Episode 7, Part 1, Economic Apartheid

In the summer of [00:02:00] 1965, women like Lorraine Washington were continuing to suffer from the economic apartheid that had been in place since the end of reconstruction. Pervasive job discrimination made a mockery of new civil rights laws that had been passed with fanfare. The Adult Education Center’s mission was to be on the vanguard of desegregation in the workplace, but change was not inevitable. The White businessmen of New Orleans were inclined to avoid hiring African [00:02:30] American women even though laws and a degree of public sentiment seemed in favor of doing so. Some considered it. But who would go first? What employer was going to risk hurting his business by having a Black employee as a front-office receptionist or a secretary? Many said they would do so when they “finally” found someone who could meet their qualifications. The speech patterns of candidates was a common excuse. Yet over the phone, future Center student Dorothy Payton's speech pattern was indistinguishable [00:03:00] from those of a White candidate, but the managers of the drugstore she applied to still rejected her once they met her and saw Payton was Black.

When Gibbons began writing the MDTA proposal, he knew he would need to convince the federal government that there was a definitive need for well-trained secretaries in New Orleans.
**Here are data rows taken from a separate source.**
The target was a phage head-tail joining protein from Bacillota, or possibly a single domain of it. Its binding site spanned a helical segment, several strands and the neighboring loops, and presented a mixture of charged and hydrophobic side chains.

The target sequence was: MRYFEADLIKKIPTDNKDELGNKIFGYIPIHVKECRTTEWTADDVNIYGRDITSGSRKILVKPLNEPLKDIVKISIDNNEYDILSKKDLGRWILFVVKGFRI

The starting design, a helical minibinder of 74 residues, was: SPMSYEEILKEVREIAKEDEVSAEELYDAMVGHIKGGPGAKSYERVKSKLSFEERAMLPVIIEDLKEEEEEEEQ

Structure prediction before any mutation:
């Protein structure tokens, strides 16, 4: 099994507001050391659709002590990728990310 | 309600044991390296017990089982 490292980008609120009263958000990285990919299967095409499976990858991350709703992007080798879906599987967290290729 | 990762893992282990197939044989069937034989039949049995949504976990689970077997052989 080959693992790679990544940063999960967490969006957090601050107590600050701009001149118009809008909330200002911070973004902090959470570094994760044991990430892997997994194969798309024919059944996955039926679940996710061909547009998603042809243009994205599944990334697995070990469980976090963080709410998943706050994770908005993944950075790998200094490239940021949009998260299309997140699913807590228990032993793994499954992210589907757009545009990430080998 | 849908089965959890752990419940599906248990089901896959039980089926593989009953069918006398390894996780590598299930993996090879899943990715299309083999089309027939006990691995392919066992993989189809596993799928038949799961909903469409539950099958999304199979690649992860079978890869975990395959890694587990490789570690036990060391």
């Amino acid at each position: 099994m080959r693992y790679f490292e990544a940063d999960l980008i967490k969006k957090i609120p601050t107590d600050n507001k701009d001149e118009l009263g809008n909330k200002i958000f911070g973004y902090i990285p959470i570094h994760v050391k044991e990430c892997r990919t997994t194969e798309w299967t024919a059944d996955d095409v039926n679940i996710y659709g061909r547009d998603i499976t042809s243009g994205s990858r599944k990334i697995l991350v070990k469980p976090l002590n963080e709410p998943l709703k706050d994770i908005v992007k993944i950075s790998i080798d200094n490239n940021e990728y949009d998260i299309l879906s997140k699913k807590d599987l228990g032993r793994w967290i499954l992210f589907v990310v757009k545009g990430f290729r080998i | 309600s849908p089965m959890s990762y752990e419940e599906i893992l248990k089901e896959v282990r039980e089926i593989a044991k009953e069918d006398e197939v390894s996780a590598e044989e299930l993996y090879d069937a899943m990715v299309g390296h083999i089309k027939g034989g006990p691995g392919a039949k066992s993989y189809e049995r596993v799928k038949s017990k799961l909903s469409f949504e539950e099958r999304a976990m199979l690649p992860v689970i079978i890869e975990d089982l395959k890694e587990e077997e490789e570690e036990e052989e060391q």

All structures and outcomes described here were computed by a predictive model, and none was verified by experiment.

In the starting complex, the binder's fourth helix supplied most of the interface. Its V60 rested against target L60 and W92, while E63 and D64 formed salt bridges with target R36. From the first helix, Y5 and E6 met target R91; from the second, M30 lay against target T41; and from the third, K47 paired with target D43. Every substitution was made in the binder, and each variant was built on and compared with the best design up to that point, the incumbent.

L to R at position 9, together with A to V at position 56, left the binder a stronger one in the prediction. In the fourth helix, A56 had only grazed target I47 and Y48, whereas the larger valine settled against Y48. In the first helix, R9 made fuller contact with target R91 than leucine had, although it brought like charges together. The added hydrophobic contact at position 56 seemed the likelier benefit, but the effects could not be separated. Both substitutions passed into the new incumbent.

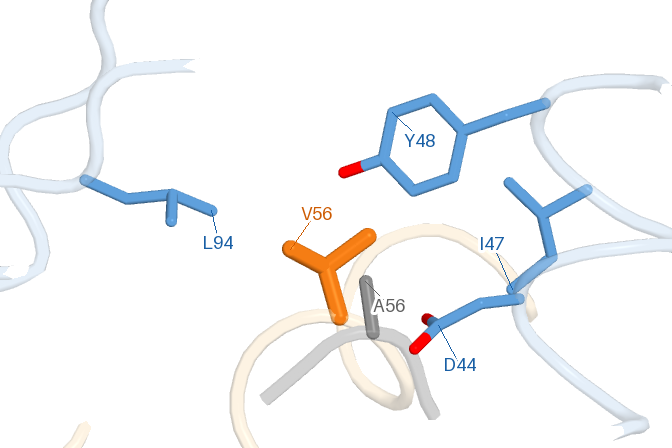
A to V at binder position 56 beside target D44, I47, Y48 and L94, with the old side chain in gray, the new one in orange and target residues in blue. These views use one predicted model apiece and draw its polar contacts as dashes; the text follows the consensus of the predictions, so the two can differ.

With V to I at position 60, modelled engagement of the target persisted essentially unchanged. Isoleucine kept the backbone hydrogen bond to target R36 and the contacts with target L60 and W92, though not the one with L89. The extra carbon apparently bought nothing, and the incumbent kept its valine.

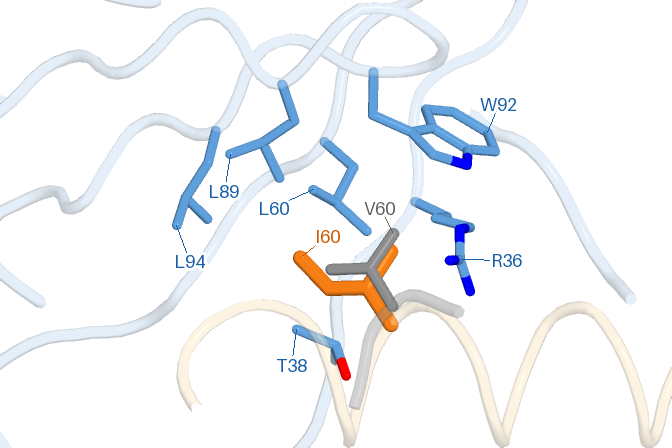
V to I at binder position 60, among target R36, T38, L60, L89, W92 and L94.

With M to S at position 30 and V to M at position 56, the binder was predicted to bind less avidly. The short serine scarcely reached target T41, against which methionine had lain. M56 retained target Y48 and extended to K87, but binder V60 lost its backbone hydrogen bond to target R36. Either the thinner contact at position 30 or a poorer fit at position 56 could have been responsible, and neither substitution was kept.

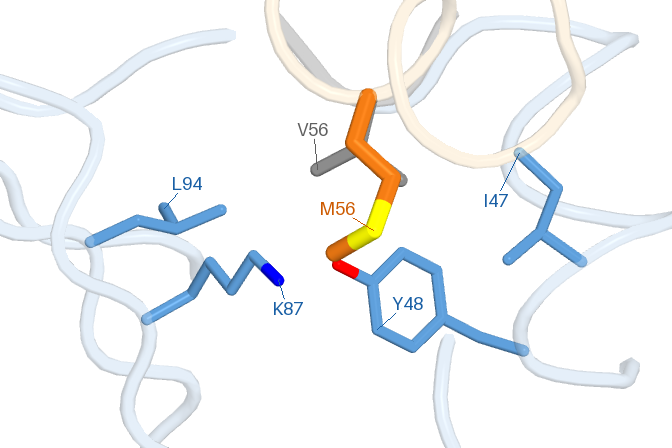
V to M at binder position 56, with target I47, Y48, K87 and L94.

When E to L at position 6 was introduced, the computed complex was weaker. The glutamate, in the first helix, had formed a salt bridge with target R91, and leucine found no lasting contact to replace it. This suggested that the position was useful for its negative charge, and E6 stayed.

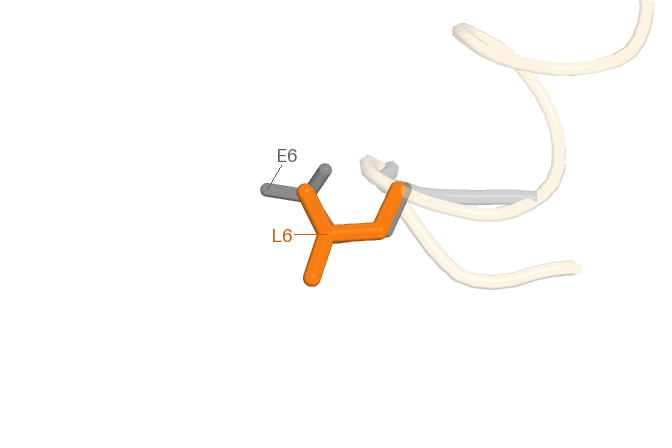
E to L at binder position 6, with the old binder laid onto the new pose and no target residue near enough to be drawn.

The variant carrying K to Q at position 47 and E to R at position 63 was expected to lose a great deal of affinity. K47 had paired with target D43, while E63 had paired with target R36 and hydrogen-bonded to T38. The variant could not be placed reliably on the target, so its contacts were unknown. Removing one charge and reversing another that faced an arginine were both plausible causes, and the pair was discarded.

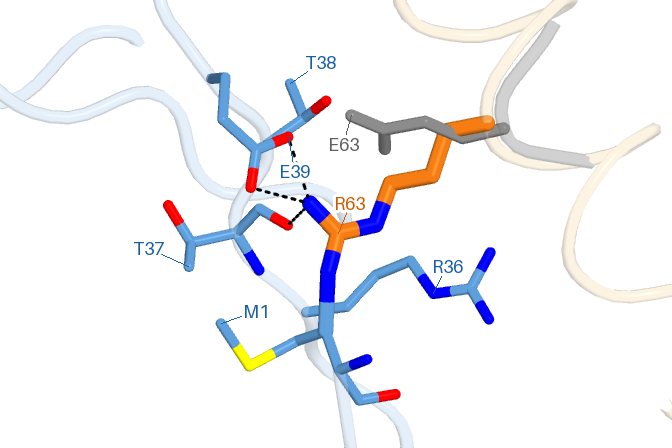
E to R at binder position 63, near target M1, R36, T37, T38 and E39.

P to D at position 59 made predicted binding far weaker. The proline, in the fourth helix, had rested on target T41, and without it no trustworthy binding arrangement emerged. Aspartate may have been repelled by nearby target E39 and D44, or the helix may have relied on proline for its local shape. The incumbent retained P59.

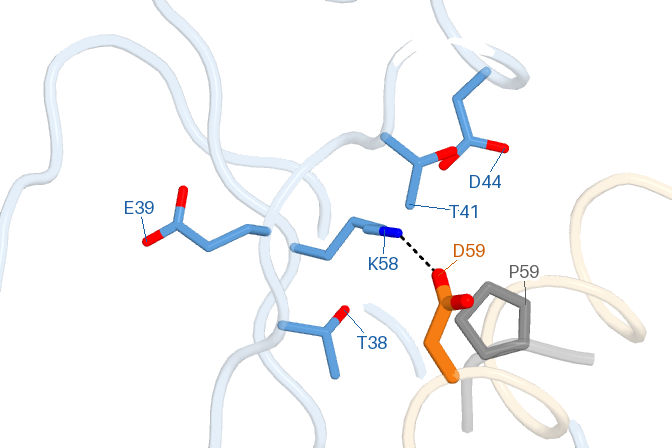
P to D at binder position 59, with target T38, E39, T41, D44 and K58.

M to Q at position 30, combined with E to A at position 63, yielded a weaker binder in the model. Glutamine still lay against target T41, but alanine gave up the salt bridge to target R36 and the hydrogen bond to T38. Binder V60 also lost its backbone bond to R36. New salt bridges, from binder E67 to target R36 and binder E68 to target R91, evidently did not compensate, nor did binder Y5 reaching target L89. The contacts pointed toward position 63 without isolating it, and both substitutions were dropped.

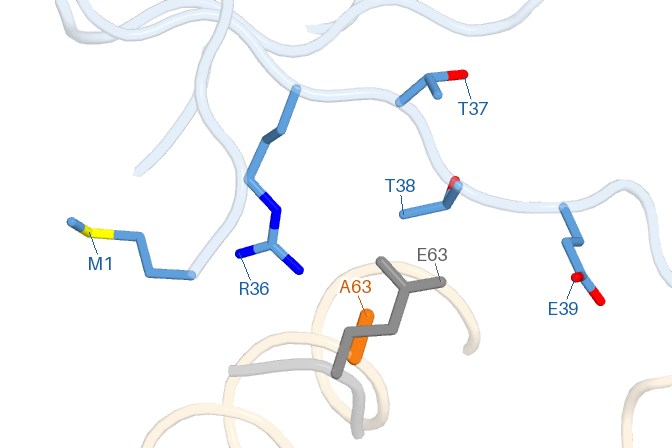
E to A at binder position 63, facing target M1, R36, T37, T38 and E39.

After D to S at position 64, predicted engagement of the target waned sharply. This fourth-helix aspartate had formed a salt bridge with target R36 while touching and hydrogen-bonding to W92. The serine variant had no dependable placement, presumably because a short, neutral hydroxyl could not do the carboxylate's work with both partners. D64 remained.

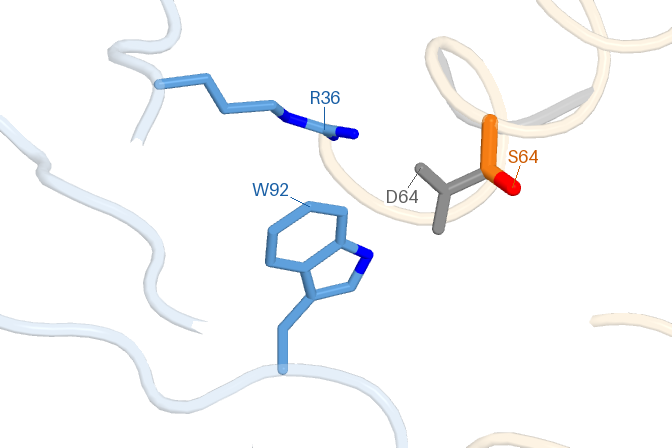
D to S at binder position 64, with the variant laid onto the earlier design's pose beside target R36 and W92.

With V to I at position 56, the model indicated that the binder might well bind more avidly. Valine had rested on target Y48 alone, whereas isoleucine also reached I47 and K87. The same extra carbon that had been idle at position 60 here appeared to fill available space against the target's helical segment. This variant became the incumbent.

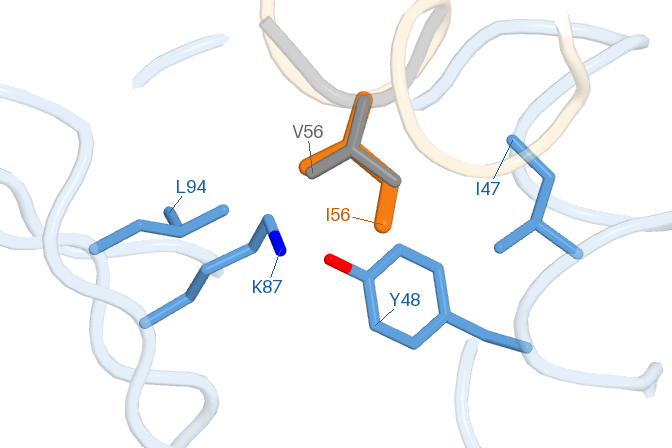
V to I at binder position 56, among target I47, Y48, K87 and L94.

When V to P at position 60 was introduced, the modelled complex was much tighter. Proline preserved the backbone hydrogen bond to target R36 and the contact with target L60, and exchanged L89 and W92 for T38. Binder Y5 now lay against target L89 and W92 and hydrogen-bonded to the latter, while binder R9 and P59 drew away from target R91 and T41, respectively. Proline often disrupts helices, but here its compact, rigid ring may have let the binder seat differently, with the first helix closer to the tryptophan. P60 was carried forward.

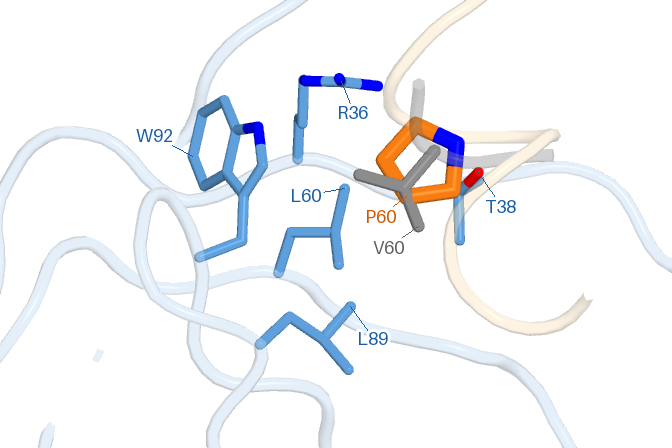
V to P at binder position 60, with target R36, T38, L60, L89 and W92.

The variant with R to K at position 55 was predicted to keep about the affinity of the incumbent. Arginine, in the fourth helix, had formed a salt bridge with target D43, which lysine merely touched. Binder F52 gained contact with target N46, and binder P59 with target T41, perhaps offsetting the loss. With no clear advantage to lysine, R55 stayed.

Gibbons knew that the grant evaluators would only approve a test case if it had the very least probability of failure. [00:03:30] Gibbons concluded that there would be no problem making such a statement. New Orleans had a firm industrial base, and hundreds of jobs in offices went unfilled each year because there were not enough highly trained or adequately prepared clerks, stenographers, and secretaries to fill them.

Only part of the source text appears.